Investigating interactions between flow and morphology in a step-pool unit combining physical and numerical modeling

Step-pools are common bedforms in mountain streams and have been utilized in river restoration or fish passage projects around the world. Step-pool units exhibit highly non-uniform hydraulic characteristics which have been reported to closely interact with the morphological evolution. Further understanding towards these interactions builds the basis for better prediction of channel evolution and more advanced design of artificial step-pool system. However, detailed information on the flow-morphology interactions has been limited due to the difficulty in measuring the flow structures or the flow forces in a step-pool unit.

To fill in this knowledge gap, we established an approach combining physical experiment and computational fluid dynamics (CFD) simulation for a step-pool unit made of natural grains at six flow conditions. Structure from motion (SfM) was used to capture the detailed 3D reconstructions of the bed surfaces with various conditions of pool scour. The hydraulic measurement was applied both as input data at the inlet boundary and also in the validation for the CFD model. The high-resolution 3D flow structures for the step-pool unit were visualized, as well as the distributions of flow forces from both pressure and shear stress.

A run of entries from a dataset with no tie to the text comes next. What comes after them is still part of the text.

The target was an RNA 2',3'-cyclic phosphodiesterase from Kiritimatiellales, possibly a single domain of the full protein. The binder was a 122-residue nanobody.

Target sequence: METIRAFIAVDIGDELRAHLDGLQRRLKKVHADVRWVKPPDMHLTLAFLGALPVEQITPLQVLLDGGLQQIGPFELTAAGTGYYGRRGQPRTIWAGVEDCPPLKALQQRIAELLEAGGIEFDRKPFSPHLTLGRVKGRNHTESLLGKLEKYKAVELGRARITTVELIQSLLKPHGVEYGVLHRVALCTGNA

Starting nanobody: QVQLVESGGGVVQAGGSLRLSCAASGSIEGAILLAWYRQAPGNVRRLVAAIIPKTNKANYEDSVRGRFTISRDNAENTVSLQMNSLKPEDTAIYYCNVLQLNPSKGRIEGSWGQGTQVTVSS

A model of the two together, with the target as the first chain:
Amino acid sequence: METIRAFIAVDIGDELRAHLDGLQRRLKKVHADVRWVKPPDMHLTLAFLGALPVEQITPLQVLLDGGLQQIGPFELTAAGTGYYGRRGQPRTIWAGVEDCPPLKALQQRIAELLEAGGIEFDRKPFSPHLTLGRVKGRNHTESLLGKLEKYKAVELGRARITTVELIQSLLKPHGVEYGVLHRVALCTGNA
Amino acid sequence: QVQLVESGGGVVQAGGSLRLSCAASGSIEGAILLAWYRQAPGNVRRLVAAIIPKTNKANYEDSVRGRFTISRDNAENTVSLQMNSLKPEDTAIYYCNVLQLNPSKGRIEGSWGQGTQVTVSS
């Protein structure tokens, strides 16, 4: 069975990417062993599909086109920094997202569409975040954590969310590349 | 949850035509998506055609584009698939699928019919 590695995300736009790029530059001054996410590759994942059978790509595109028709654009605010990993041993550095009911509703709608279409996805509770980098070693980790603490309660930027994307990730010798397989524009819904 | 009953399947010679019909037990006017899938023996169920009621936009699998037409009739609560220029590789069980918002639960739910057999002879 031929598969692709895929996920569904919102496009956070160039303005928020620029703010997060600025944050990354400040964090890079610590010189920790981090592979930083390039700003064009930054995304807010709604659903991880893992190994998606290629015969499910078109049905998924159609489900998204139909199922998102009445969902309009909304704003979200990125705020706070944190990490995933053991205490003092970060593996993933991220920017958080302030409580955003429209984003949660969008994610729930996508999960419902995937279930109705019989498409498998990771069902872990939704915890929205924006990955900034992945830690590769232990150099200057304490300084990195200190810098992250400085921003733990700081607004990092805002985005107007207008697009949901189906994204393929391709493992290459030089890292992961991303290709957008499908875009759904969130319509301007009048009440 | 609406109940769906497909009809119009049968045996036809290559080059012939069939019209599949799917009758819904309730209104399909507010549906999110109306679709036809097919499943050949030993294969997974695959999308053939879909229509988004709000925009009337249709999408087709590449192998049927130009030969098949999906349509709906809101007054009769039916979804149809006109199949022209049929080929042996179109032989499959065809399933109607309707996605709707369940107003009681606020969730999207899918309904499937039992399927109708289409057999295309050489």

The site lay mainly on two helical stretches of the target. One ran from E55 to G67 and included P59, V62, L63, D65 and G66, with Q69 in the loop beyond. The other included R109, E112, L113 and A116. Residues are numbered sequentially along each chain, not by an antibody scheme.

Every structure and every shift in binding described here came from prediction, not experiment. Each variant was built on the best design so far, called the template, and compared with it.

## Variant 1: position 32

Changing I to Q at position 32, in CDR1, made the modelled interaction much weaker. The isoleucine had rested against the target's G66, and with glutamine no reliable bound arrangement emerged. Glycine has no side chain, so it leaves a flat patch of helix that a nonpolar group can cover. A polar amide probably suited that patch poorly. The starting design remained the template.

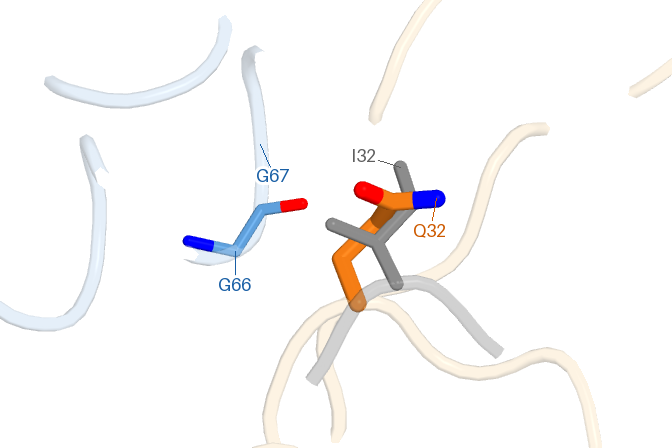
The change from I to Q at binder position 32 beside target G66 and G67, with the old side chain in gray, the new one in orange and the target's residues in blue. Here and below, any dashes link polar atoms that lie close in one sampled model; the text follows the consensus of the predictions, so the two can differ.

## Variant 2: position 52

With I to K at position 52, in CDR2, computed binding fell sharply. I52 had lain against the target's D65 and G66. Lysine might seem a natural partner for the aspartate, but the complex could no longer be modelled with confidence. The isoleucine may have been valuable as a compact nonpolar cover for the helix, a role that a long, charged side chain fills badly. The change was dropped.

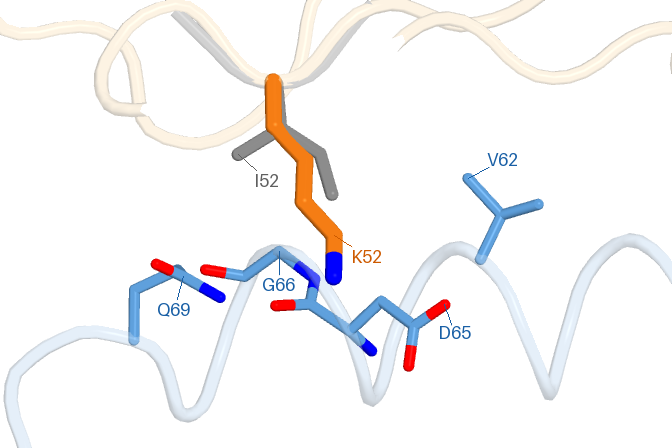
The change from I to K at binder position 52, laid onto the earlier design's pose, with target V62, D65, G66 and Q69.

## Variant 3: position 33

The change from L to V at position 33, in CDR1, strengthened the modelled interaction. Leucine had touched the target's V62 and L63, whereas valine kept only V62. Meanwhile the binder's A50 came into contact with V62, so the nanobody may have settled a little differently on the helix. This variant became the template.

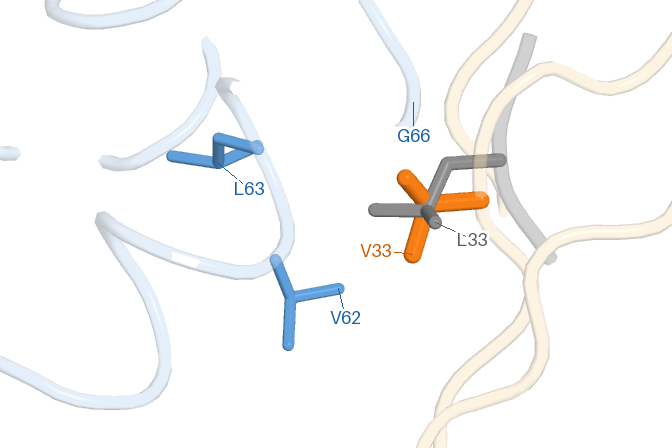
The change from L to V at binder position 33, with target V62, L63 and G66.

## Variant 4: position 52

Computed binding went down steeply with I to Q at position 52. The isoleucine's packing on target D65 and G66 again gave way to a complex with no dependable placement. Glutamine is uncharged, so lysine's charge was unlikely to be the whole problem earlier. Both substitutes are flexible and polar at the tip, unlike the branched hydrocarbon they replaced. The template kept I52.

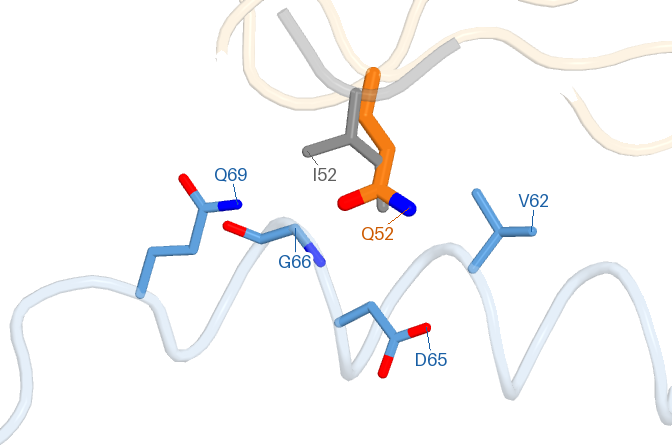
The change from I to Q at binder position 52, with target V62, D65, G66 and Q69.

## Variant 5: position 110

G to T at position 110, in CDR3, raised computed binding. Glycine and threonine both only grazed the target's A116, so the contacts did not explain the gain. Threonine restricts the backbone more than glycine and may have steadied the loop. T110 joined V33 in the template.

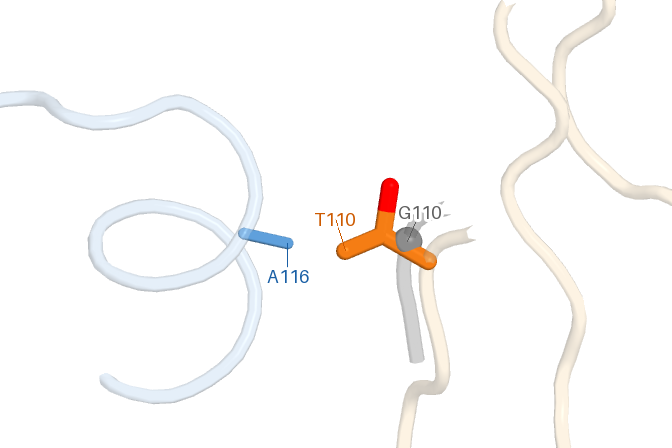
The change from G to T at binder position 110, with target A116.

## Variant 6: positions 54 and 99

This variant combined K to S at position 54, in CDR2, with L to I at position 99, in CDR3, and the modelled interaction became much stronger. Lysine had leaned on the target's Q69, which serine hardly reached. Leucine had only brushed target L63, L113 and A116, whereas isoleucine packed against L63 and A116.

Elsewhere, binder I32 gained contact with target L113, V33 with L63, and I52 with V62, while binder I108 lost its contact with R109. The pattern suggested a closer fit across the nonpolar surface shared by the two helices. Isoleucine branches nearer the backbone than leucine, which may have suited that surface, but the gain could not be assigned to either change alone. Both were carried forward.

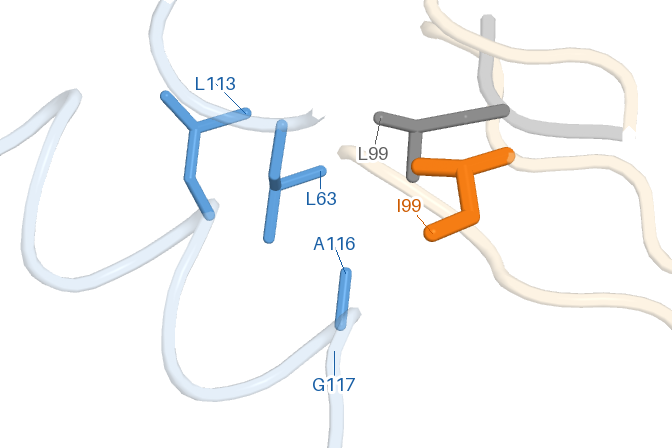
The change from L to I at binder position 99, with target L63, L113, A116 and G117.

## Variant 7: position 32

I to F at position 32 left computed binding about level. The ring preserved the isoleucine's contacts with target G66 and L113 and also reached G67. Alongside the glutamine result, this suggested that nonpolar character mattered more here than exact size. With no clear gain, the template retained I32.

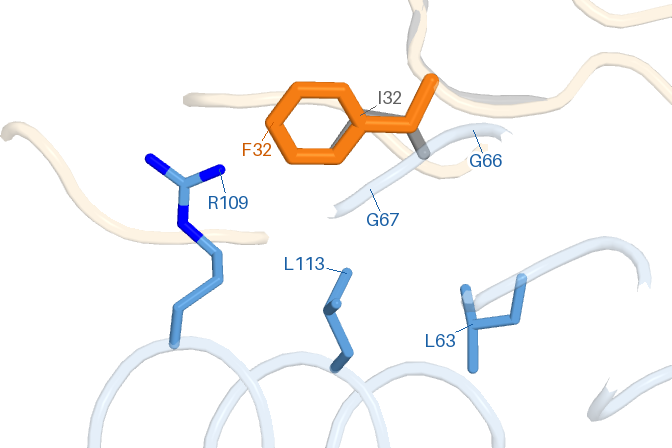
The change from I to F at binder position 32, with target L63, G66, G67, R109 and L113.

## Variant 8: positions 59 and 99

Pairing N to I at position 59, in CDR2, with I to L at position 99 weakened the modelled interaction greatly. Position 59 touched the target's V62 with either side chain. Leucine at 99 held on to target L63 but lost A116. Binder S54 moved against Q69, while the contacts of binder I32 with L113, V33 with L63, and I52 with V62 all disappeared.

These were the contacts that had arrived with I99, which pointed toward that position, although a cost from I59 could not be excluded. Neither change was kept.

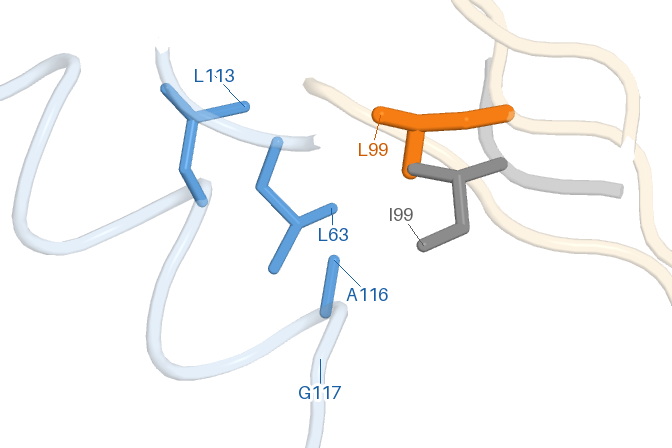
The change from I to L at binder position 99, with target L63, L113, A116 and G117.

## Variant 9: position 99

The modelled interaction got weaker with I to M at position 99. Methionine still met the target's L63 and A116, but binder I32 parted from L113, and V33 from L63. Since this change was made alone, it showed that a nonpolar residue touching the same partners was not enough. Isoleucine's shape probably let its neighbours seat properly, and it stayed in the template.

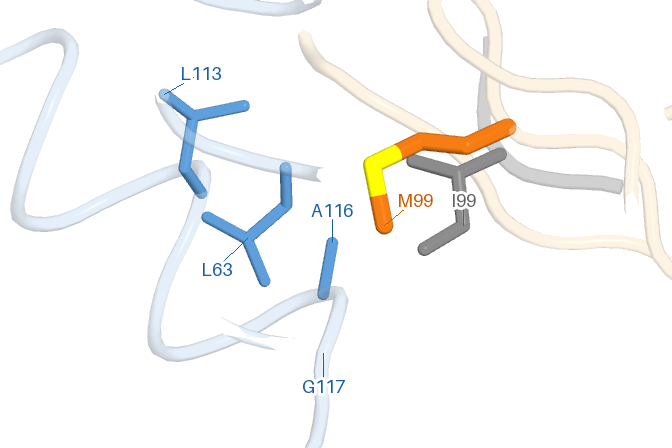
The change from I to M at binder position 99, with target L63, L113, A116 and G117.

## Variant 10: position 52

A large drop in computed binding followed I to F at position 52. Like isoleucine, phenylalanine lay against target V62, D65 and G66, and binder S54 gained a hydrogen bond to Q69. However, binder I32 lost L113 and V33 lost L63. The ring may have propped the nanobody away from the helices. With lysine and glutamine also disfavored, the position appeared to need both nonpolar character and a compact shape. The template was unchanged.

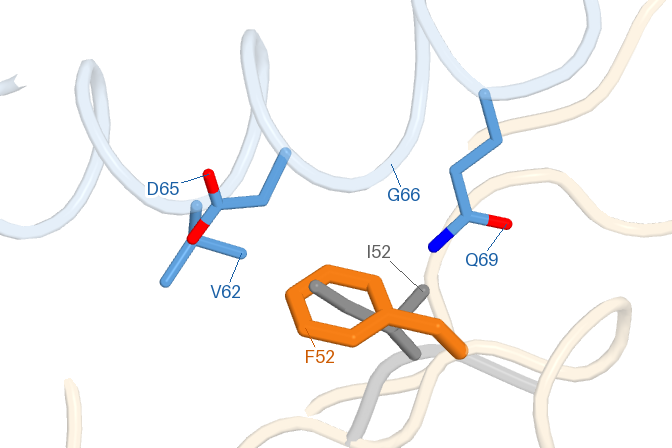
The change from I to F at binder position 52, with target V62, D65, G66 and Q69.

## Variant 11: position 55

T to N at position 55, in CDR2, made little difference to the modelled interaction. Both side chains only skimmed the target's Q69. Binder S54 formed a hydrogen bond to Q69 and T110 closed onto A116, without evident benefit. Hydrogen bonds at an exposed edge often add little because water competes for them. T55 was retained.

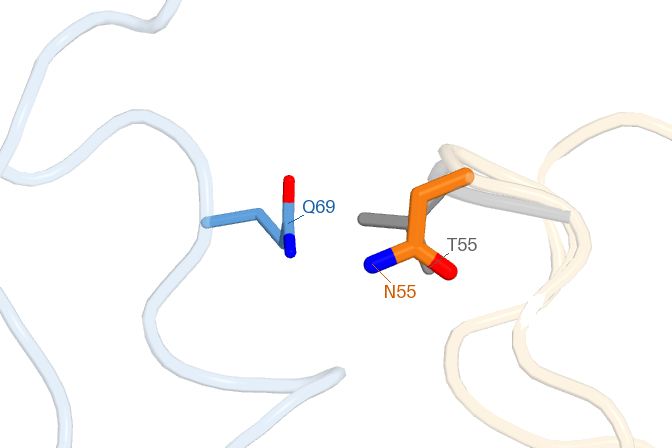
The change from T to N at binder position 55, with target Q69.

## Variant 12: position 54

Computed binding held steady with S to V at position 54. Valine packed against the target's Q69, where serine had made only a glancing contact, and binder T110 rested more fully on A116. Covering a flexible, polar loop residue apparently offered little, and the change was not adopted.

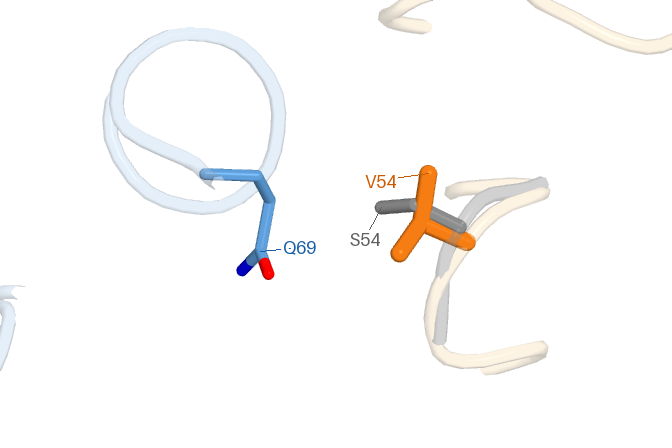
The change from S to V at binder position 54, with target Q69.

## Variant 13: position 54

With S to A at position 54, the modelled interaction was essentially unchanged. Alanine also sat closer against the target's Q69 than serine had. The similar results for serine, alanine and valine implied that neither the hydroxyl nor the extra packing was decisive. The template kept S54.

The results illustrate the segmentation of flow velocity downstream of the step, i.e., the integral recirculation cell at the water surface, streamwise vortices formed at the step toe, and high-speed flow in between, resulting from the complex morphology of the step-pool unit. Both the recirculation cells at the water surface and the step toe perform as energy dissipaters to the flow with comparable magnitudes. Pool scour development during flow increase leads to the expansion of the recirculation cells until step-pool failure occurs. Significant transverse variability of the flow forces from both the shear stress and pressure has been revealed. The flow forces in both streamwise and transverse directions are closely related to the flow structures and morphology in the unit. The ratios between skin and form drag have large variations at low flows while show a relatively limited range of 0.05-0.1 at high flows, suggesting a small proportion occupied by the skin resistance in the total flow resistance in the step-pool channel. The drag coefficient of the step-pool unit is around 0.3 at high flows. Our results highlight the feasibility of the approach combining physical and numerical modeling in investigating the complex flow-morphology interactions of step-pool features.